= Xdime =

XDIME is an xHTML Device Independent Markup Extensions. The acronym originally stood for XHTML with Device Independent Markup Extensions. It is a device independent authoring language. It allows content to be created once but delivered to the myriad traditional and mobile devices that can connect to the Web. Device-specific characteristics of a web site are captured separately as a set of policies that tailor the user experience to the particular type of device being used. Page layout, styling and media, such as images, are examples of resources that are controlled by policies. Style-related policies make use of the W3C CSS 2 specification.

When a device accesses a site authored using XDIME, the markup and the related policies are subjected to Content Adaptation. This creates device-specific materials from the authored content and policies. The device-specific materials are appropriate for the particular device being used to access a site.

XDIME has been in existence since the year 2000. Early in its life it was known as MAML and Marlin before finally gaining the name XDIME. Originally devised by Volantis Systems, the language has appeared in a number of products and services including Volantis' Multi Channel Server (MCS), and IBM's Mobile Portal Accelerator. It is at the heart of dozens of mobile networks across the globe.

The latest version, XDIME 2, is based on the W3C Device Independent Authoring Language (DIAL) specification. DIAL itself includes some of the latest W3C specifications, including XHTML 2.
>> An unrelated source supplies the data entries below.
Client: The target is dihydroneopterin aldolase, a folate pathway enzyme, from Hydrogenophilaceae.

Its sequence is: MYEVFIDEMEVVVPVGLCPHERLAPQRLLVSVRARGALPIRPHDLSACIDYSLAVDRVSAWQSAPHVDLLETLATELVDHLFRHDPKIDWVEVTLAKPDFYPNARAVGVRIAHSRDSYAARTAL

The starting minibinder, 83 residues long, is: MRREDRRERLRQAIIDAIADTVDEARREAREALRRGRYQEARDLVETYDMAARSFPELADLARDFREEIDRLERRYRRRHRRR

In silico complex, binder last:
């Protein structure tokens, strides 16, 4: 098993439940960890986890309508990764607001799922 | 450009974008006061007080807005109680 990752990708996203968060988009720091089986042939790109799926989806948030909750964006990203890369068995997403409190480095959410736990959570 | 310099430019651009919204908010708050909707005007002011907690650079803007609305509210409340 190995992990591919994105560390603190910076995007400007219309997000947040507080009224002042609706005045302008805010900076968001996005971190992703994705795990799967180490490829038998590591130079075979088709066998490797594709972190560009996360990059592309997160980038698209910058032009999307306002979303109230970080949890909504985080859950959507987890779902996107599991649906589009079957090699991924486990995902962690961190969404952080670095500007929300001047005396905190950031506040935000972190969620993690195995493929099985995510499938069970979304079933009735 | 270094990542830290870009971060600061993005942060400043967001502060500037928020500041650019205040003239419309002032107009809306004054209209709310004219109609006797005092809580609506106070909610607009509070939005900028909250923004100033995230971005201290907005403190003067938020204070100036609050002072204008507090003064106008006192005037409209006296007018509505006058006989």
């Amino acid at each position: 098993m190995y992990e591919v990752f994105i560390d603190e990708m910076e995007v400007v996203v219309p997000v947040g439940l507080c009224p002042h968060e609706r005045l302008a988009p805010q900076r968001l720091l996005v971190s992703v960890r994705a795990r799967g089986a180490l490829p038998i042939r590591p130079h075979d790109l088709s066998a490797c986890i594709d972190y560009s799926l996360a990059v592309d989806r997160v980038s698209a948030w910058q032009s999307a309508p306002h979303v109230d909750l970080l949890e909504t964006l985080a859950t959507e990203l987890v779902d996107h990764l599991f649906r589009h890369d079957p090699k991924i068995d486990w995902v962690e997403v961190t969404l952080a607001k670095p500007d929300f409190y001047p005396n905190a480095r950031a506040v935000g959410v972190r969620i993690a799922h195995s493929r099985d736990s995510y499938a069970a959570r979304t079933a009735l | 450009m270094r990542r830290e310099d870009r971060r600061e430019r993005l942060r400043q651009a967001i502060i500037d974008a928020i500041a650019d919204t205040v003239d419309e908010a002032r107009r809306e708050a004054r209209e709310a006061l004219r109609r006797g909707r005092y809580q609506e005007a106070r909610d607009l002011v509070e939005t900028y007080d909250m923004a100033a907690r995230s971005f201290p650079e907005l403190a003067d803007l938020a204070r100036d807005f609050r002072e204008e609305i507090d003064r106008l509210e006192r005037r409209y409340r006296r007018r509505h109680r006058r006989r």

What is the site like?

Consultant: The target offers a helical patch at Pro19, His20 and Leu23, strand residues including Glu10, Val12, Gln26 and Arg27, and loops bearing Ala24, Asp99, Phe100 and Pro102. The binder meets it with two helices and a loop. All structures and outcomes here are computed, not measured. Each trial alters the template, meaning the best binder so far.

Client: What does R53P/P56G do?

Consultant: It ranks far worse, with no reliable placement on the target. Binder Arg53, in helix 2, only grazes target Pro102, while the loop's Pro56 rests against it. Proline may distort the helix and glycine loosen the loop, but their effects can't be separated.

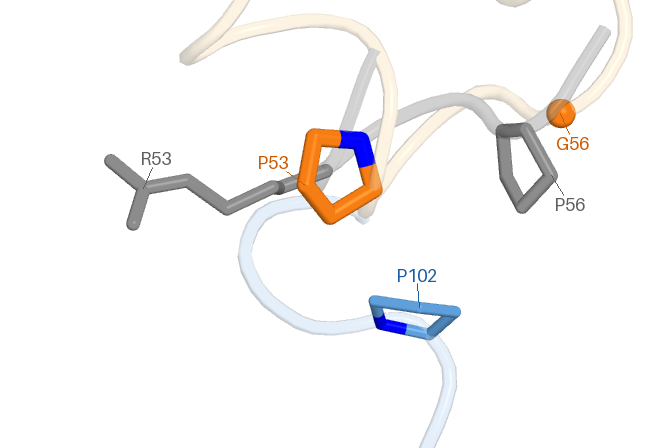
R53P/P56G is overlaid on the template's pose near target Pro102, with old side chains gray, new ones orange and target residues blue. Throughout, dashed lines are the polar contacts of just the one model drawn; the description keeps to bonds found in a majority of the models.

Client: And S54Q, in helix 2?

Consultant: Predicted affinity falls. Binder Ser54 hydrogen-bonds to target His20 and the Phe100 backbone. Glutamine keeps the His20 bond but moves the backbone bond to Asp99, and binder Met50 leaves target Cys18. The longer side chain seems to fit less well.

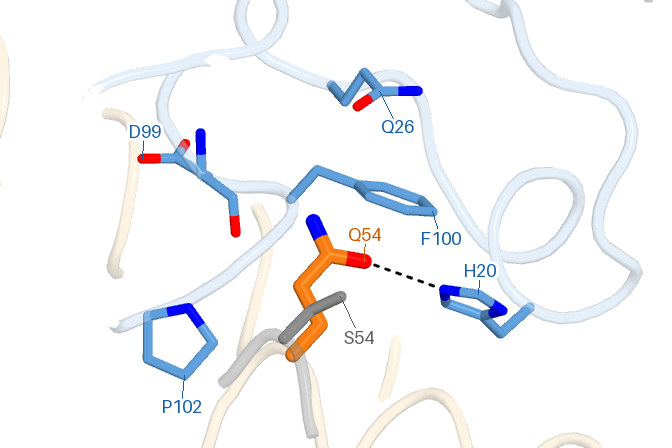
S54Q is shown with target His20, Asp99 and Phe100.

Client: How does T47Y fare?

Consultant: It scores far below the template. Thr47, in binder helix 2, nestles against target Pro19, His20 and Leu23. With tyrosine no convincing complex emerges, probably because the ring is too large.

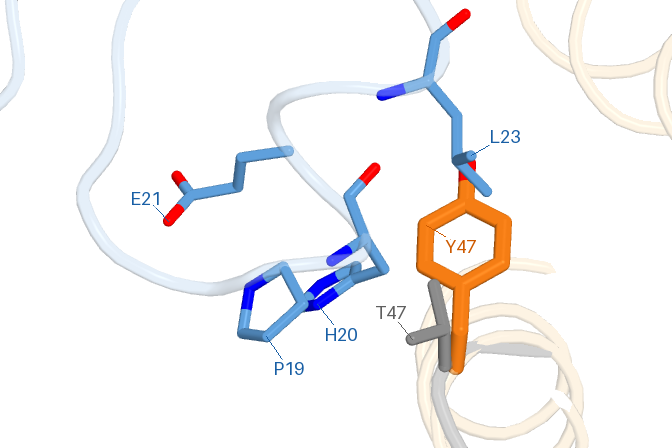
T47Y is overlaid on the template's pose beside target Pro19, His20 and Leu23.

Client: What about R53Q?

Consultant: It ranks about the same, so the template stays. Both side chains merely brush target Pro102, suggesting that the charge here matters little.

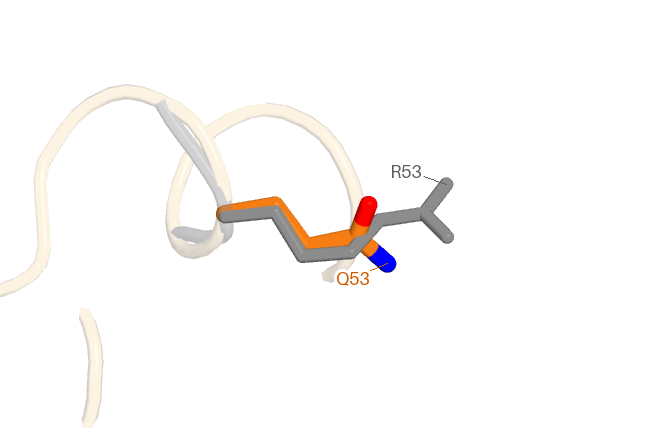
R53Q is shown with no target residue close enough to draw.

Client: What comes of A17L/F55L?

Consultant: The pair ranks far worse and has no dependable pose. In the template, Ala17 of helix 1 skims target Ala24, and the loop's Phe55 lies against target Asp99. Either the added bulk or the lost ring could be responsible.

XDIME-CP is a version of XDIME 2 that is particularly appropriate for content partners providing materials for an operator portal. This version allows the operator to retain some level of control over the look and feel of their portal while simplifying the task of integration.

The original version of XDIME, now known as XDIME 1, is based on XHTML 1.1 and a very early draft of the XForms specification, also from W3C.

Any version of XDIME can be used with a wide range of server-side technologies when creating applications. Ruby/Rails, PHP, Python, Perl and any of the Java web application technologies can be used.